Even with the passing of the new year, people still see the need to question new projects that seek to bring great change, and promise tremendous upheaval, within existing communities. For example, in White Plains, New York, where Mayor Joseph M. Delfino and his team have revitalized a once dormant downtown with such luminaries as the Ritz-Carlton and Donald Trump, the questions arise as to whether everyone stands to benefit. As one denizen of a local public housing development notes, "I love the way downtown looks, but is there a place for working people like me in the new downtown? I don't know." Likewise, in St. Paul, Minnesota, where the Bridges of St. Paul, a large-scale development originally planned under a prior administration, has faced a roadblock from the new regime. Not only objecting to the plan because it caters towards an upper class clientele, the new mayor and supporting players disagree with the vision that the project brings. Specifically, the Bridges would be located across the Mississippi from the historic downtown core, potentially sucking away its vitality. In addition, the new project would be located on a floodplain right along the banks. As the chairman of the entity heading up the project explained, "We've done everything we can, but the squishy liberals think small-scale is morally superior." No matter which side you come out on these battles, they signal that with the changing calendar come the same issues to wrestle.

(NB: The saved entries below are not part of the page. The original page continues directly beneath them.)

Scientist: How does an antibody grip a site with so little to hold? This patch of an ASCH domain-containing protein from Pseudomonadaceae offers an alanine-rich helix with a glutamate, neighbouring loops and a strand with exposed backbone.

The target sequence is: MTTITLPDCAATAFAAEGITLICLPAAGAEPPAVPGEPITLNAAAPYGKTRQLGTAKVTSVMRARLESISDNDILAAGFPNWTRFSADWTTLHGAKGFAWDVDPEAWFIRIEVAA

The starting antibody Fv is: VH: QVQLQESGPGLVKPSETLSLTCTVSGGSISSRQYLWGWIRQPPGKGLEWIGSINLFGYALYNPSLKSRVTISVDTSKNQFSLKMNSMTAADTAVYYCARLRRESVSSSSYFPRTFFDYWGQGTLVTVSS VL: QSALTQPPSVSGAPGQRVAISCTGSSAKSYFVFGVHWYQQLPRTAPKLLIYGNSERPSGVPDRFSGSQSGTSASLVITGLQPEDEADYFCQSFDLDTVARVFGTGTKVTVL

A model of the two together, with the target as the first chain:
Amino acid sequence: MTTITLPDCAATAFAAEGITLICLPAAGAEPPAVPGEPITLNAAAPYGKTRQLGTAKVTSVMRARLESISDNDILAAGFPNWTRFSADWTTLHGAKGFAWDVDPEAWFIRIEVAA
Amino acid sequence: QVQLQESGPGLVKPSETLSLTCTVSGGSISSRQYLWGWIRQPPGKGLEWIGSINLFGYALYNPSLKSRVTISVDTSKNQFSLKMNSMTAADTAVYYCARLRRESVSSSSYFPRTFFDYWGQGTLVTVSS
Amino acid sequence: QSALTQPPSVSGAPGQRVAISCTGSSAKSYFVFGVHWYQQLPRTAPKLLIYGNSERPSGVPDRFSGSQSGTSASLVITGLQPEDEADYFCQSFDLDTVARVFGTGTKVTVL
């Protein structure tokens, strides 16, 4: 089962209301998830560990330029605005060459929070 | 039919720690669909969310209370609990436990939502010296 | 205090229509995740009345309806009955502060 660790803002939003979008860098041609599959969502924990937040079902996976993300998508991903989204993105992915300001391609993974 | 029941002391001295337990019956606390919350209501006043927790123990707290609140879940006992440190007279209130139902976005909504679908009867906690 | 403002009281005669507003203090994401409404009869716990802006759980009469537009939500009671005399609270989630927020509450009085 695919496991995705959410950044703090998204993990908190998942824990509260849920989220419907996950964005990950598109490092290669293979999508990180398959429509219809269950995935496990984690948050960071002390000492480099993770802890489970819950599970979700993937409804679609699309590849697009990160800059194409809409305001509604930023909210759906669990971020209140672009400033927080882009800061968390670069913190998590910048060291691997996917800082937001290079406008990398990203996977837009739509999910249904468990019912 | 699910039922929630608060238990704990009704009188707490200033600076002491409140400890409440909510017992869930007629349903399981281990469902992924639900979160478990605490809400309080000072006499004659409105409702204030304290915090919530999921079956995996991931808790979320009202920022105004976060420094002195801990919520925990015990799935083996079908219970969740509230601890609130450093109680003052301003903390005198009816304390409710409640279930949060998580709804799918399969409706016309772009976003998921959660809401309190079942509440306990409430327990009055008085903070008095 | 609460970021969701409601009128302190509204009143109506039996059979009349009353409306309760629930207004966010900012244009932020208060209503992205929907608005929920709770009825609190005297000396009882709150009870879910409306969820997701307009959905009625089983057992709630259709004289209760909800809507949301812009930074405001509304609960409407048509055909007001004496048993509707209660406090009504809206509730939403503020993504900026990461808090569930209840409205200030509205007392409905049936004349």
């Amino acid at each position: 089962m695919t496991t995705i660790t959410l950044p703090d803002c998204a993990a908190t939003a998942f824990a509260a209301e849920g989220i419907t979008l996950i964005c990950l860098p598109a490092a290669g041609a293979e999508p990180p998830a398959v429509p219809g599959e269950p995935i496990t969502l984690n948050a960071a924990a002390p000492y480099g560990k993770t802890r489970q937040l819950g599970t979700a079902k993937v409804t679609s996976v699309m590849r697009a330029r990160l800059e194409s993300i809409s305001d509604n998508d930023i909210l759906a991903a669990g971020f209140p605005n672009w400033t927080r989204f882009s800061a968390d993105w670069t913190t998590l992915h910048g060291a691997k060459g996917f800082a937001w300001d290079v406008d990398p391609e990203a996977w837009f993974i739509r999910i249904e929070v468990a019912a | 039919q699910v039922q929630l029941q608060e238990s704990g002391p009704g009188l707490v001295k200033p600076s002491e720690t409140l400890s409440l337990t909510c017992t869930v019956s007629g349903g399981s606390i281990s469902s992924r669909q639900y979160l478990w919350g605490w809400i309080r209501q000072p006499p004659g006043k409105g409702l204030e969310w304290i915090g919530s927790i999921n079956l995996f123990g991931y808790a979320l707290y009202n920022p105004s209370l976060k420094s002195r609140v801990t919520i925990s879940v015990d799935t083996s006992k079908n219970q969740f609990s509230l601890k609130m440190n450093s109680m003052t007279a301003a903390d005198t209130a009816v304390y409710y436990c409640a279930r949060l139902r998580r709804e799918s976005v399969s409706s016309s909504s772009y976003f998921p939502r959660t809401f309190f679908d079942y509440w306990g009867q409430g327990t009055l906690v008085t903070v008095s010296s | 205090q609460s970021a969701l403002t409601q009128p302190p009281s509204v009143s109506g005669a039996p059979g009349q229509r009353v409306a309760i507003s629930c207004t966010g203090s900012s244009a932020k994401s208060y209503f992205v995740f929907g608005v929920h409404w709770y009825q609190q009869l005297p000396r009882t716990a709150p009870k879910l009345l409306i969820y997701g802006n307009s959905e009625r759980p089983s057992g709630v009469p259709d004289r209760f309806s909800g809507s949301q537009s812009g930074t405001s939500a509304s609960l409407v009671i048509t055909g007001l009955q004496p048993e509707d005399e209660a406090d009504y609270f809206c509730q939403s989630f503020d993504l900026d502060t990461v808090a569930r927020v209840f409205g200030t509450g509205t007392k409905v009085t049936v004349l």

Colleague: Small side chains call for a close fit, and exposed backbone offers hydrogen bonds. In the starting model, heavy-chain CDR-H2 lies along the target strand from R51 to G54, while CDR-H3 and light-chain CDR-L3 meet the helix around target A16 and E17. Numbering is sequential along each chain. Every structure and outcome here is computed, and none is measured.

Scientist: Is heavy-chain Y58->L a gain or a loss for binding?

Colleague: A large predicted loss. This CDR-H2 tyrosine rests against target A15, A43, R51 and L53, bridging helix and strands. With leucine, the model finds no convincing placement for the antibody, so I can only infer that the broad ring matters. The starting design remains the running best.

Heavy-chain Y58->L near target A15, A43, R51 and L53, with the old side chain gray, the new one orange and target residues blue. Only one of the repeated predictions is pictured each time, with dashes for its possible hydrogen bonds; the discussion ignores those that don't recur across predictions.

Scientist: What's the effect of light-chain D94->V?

And still, growth is unrelenting. And not surprisingly, it's occurring in newly-charted territory. The Rocky Mountain West, in particular, Montana and Wyoming, are seeing an influx of new arrivals looking to escape the fast-paced, overdeveloped and high taxed world of the coasts for a more "natural" way of life. Of course, what no one tells these fleers is that eventually their genteel life will be invaded by too many interlopers, forcing them to seek the next "clean" place. But thanks to the general real estate slowdown, or because of it, the rate of growth in the expanding regions of America has slowed. One report indicates that although growth continues, with Wyoming being the largest advancer, the movement to new places has cooled over the last year. Nonetheless, the trend continues.

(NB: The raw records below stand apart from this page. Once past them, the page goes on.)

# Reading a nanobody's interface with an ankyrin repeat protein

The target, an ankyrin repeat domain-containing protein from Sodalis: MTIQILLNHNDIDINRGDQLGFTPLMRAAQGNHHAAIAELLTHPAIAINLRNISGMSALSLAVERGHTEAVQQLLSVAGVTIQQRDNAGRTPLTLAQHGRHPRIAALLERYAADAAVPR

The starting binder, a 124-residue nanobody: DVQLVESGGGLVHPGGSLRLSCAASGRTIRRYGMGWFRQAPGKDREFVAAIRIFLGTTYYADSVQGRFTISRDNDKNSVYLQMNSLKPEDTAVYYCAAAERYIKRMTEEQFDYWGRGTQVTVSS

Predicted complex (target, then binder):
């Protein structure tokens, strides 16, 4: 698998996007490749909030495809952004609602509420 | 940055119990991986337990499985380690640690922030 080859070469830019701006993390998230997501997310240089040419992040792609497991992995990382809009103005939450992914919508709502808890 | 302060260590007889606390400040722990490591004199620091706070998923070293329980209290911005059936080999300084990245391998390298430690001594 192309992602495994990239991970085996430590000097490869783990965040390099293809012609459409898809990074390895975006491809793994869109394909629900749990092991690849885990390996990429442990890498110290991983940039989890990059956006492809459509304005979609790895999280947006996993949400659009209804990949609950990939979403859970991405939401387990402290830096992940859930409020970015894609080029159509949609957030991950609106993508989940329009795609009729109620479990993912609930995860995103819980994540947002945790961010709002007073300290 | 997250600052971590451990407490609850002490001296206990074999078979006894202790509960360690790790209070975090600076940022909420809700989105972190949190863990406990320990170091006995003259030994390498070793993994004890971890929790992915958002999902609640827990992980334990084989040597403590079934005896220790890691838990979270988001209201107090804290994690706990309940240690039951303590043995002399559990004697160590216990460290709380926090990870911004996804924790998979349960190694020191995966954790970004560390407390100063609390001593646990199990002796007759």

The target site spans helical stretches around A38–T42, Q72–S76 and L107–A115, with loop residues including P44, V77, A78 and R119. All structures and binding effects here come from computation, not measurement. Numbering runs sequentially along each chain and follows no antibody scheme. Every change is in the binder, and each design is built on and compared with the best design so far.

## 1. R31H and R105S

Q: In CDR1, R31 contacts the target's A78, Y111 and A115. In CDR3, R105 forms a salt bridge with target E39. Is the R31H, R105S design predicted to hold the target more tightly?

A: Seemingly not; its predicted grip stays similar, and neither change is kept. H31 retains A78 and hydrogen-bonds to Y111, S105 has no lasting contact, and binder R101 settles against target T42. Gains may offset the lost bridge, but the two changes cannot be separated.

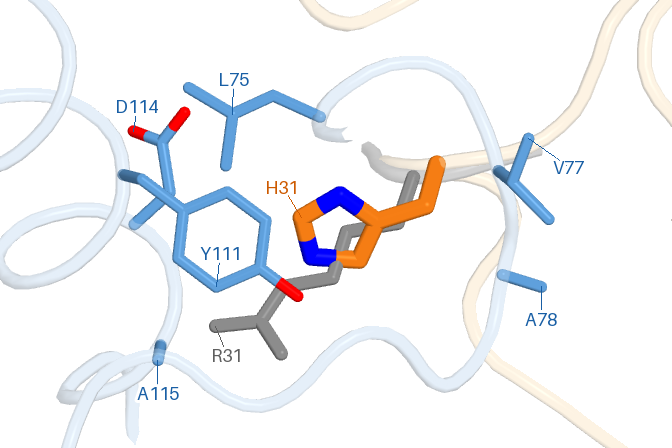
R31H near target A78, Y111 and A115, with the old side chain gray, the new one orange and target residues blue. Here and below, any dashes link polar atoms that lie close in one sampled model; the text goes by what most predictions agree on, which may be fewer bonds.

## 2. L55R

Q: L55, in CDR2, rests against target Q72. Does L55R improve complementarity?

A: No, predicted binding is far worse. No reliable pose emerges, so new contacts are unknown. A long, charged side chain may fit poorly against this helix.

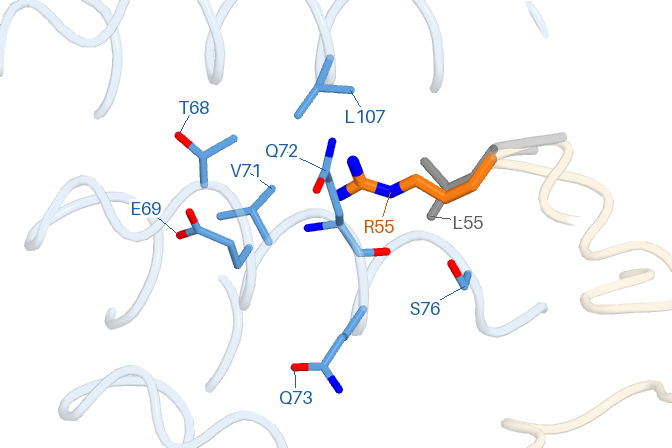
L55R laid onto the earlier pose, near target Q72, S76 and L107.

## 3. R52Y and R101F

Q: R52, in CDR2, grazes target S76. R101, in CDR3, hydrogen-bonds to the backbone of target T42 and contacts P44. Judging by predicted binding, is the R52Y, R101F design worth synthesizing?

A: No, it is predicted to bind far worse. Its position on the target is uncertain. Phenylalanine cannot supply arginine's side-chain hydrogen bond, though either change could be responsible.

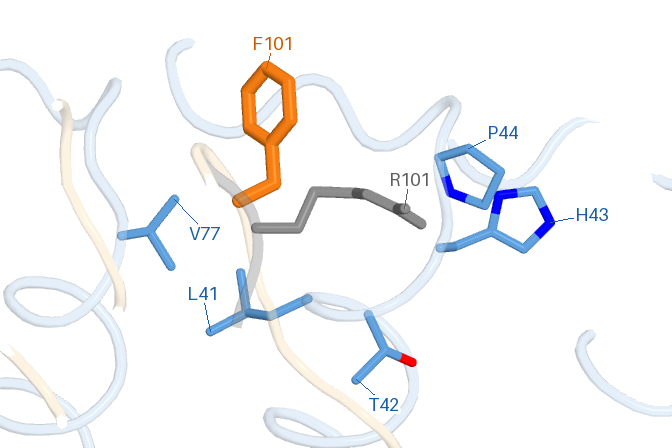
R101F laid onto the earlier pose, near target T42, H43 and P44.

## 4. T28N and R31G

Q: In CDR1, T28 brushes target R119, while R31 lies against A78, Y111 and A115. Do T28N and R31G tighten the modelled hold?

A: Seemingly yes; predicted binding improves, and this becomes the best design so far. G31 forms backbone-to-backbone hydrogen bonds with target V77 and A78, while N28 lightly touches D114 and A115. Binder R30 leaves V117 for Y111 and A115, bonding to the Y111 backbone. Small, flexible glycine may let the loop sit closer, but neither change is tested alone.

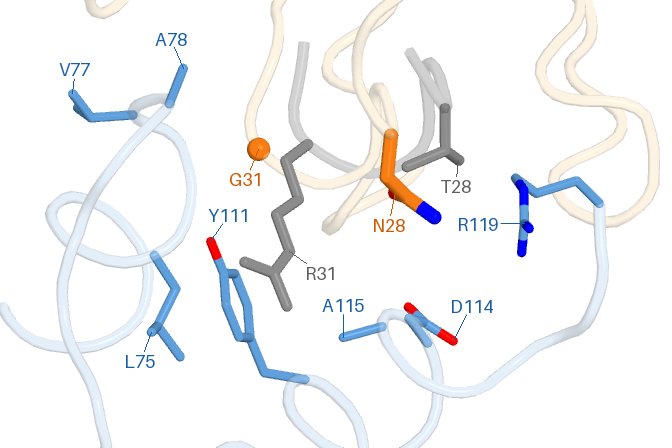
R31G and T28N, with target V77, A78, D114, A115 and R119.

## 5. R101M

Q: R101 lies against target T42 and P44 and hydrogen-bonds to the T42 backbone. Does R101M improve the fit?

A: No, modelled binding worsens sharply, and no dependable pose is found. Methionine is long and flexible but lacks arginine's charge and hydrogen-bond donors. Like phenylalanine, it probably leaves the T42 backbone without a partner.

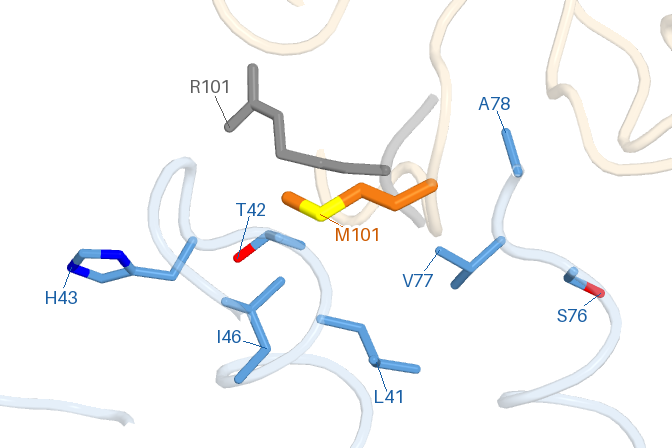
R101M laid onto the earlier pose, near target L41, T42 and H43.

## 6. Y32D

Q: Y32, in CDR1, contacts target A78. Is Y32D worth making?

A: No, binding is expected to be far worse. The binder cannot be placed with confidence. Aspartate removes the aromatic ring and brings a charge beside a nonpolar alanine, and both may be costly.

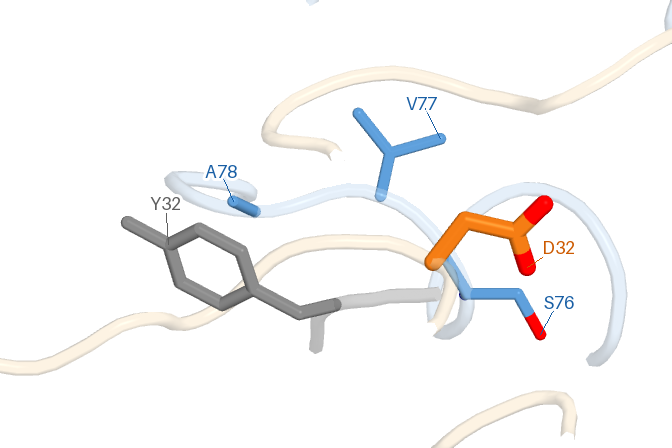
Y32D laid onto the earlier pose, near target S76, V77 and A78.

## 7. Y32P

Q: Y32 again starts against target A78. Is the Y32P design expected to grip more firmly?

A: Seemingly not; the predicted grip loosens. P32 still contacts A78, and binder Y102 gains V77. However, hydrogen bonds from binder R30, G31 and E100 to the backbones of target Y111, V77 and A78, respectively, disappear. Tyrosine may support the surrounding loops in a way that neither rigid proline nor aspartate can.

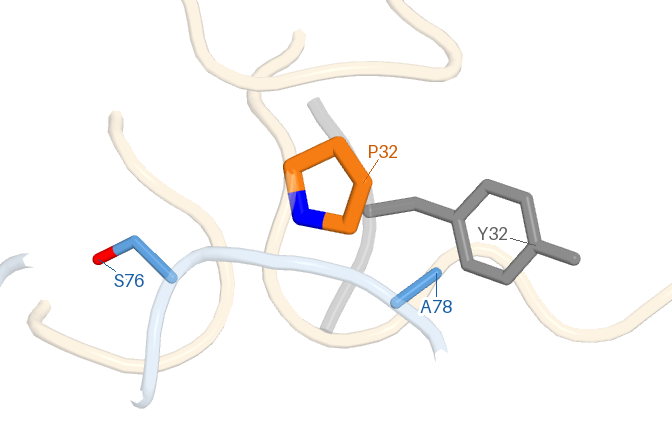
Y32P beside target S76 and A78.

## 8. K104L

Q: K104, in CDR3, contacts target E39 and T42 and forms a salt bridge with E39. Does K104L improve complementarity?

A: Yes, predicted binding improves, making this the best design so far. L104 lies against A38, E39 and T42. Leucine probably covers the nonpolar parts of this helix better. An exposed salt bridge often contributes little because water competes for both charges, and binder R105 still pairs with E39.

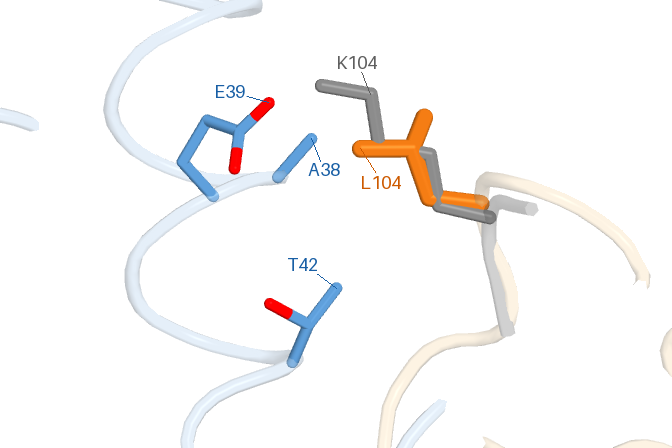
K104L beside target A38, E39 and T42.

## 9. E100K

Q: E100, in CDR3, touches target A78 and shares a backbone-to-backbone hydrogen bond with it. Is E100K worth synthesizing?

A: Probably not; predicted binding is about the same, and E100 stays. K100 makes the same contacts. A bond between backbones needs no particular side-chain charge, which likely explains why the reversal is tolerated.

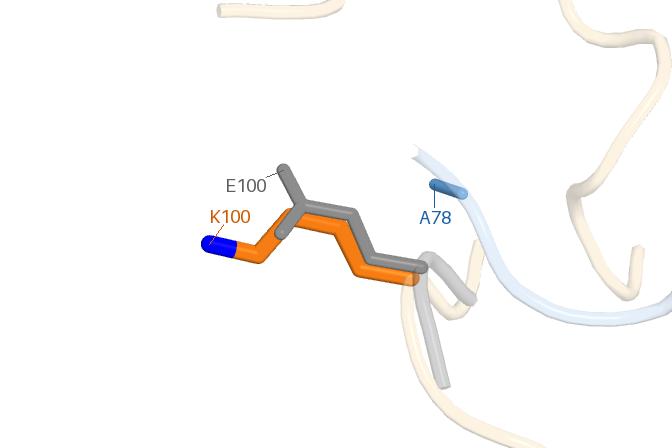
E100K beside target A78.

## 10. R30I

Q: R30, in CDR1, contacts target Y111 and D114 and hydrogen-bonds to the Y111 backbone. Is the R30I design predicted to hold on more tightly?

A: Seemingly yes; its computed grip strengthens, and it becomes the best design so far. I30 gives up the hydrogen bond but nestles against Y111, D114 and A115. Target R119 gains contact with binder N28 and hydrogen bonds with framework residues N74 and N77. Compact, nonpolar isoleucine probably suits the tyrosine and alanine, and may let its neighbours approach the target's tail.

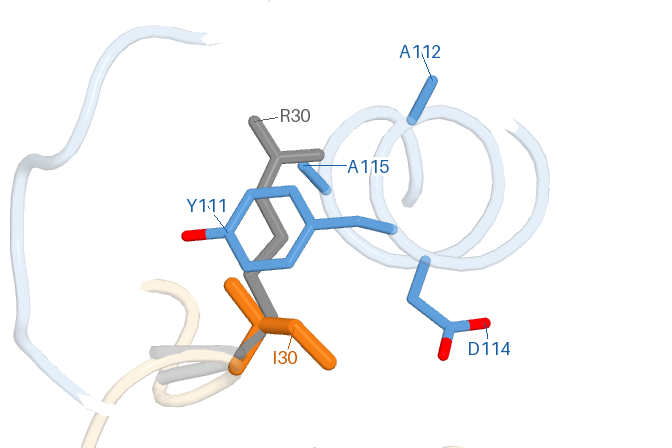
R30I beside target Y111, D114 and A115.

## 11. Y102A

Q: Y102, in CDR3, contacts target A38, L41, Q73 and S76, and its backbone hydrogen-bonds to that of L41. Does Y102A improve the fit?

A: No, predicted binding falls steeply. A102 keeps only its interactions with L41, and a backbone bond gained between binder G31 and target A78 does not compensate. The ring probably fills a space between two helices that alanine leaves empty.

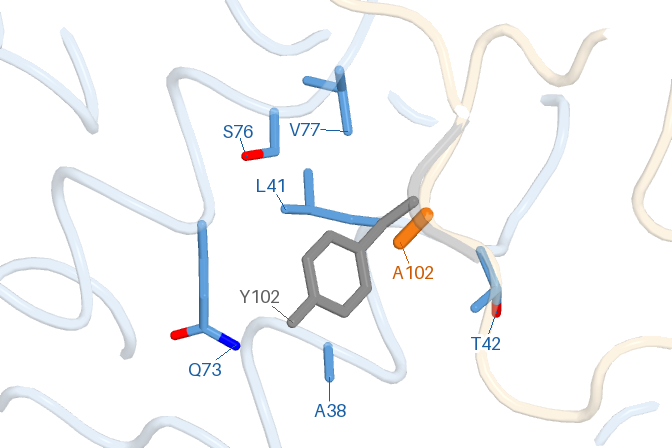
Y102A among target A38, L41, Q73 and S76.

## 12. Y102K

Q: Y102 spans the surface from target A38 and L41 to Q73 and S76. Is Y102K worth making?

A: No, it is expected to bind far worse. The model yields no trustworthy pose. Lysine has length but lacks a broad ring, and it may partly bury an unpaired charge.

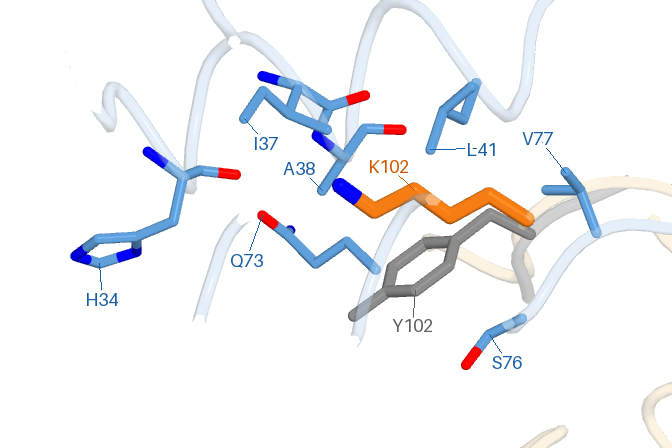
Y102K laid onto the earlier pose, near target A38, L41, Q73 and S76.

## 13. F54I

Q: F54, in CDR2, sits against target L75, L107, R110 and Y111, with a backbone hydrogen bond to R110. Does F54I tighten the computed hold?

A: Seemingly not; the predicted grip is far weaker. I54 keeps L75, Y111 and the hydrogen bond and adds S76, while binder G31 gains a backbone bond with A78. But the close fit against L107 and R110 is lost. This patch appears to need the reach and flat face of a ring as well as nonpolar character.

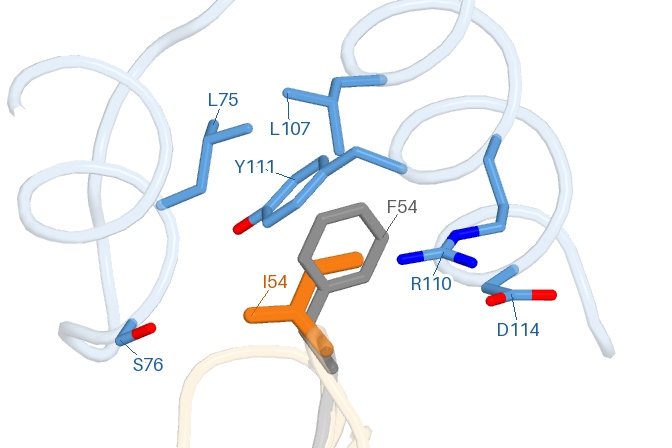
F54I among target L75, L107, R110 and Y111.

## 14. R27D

And no matter how long we choose to let them extend, the holidays cannot forestall the passage of time, and people. David Kennedy, the State of California's "Water Czar" in the 80's and 90's, passed away over the holidays. In more recent times, he served on a review panel examining the levee failures in New Orleans resulting from Hurricane Katrina. Kennedy had a tremendous impact on a region that will always have water on the brain.
But as this week marks the beginning of the new year, it also ushers in the PGA Tour golf season in Kapalua, Maui, Hawaii, where I can still remember being there this time of year three calendars ago. As I watch the players hack away at the Plantation Course, it at least reminds me of the promise of sunny days ahead as we progress into this new year. And maybe, just for a few more hours, I can slip back into my coma for a little longer.